Inverse probability weighting is a statistical technique for calculating statistics standardized to a population different from that in which the data was collected. Study designs with a disparate sampling population and population of target inference (target population) are common in application.[1] There may be prohibitive factors barring researchers from directly sampling from the target population such as cost, time, or ethical concerns.[2] A solution to this problem is to use an alternate design strategy, e.g. stratified sampling. Weighting, when correctly applied, can potentially improve the efficiency and reduce the bias of unweighted estimators.

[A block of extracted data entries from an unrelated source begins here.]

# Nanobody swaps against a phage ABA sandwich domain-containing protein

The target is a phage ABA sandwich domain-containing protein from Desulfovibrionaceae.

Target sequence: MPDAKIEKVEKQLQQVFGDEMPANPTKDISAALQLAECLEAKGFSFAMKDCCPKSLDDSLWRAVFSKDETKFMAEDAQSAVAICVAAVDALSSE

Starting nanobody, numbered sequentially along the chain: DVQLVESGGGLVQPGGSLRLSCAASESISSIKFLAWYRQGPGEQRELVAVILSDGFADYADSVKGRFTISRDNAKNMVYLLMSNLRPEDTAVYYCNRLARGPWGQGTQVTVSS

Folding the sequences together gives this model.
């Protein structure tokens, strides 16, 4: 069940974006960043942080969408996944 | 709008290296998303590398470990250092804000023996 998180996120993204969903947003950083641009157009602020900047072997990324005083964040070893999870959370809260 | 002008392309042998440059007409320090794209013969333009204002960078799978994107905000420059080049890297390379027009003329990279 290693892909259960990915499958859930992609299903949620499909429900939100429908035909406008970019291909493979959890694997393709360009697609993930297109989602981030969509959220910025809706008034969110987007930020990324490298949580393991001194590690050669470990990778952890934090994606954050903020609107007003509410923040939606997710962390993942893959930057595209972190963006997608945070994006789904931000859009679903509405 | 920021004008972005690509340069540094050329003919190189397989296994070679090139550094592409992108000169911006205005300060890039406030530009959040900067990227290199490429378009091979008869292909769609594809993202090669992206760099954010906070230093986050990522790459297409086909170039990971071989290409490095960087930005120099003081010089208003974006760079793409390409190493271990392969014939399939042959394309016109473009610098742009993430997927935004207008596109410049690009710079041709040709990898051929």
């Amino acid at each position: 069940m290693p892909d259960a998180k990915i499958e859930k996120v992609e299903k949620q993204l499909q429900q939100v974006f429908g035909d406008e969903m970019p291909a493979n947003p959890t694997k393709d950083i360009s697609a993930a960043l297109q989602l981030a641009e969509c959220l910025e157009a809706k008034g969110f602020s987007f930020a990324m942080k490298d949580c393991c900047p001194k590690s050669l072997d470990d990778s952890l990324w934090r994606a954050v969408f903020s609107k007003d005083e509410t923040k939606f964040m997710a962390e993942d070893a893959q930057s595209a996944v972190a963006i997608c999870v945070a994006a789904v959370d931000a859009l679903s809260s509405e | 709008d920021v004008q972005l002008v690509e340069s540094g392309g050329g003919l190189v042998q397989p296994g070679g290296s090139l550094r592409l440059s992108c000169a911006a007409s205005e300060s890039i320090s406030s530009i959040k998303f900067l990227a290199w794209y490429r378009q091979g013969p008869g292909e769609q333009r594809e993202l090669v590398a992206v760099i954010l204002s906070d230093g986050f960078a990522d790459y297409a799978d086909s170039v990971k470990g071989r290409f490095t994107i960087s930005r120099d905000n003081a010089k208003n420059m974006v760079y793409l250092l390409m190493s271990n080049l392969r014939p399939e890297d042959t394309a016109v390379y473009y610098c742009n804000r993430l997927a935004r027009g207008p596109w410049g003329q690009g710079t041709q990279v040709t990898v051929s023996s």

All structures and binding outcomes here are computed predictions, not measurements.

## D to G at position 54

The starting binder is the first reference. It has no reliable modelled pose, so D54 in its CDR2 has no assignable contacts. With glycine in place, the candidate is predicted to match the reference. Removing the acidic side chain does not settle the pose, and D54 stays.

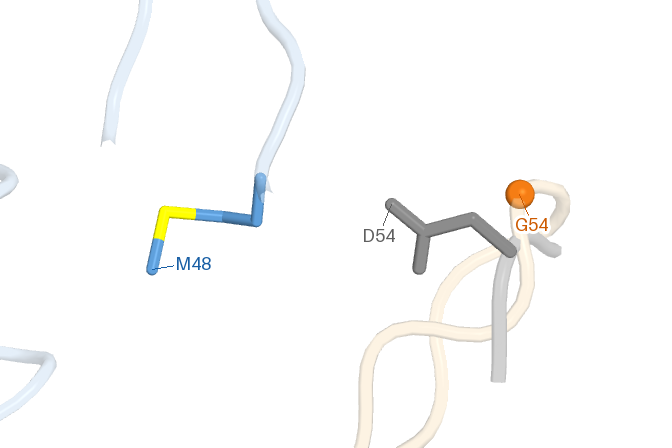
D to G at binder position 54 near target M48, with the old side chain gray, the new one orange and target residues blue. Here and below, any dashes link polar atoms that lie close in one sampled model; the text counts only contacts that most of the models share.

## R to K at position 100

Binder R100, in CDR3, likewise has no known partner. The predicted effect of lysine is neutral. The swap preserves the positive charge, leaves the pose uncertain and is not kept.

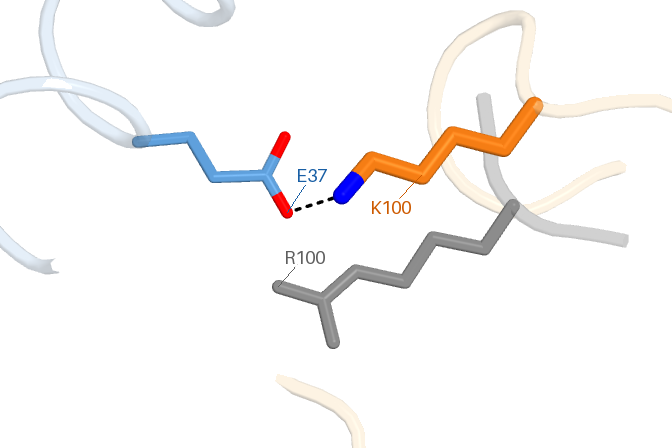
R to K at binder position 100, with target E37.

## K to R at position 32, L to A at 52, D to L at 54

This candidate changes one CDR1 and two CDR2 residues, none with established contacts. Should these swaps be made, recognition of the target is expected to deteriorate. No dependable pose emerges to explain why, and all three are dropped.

One very early weighted estimator is the Horvitz–Thompson estimator of the mean.[3] When the sampling probability is known, from which the sampling population is drawn from the target population, then the inverse of this probability is used to weight the observations. This approach has been generalized to many aspects of statistics under various frameworks. In particular, there are weighted likelihoods, weighted estimating equations, and weighted probability densities from which a majority of statistics are derived. These applications codified the theory of other statistics and estimators such as marginal structural models, the standardized mortality ratio, and the EM algorithm for coarsened or aggregate data.

Inverse probability weighting is also used to account for missing data when subjects with missing data cannot be included in the primary analysis.[4] With an estimate of the inclusion probability, or the probability that the factor would be measured in another measurement, inverse probability weighting can be used to inflate the weight for subjects who are underrepresented due to a large degree of missing data.

References

  1. Robins, JM; Rotnitzky, A; Zhao, LP (1994). "Estimation of regression coefficients when some regressors are not always observed". Journal of the American Statistical Association 89 (427): 846–866. doi:10.1080/01621459.1994.10476818.
  2. Breslow, NE; Lumley, T; et al. (2009). "Using the Whole Cohort in the Analysis of Case-Cohort Data". Am J Epidemiol 169 (11): 1398–1405. doi:10.1093/aje/kwp055. PMC 2768499. PMID 19357328.
  3. Horvitz, D. G.; Thompson, D. J. (1952). "A generalization of sampling without replacement from a finite universe". Journal of the American Statistical Association 47: 663–685. doi:10.1080/01621459.1952.10483446.
  4. Hernan, MA; Robins, JM (2006). "Estimating Causal Effects From Epidemiological Data". J Epi Comm 60: 578–596. doi:10.1136/jech.2004.029496. CiteSeerX: 10.1.1.157.9366.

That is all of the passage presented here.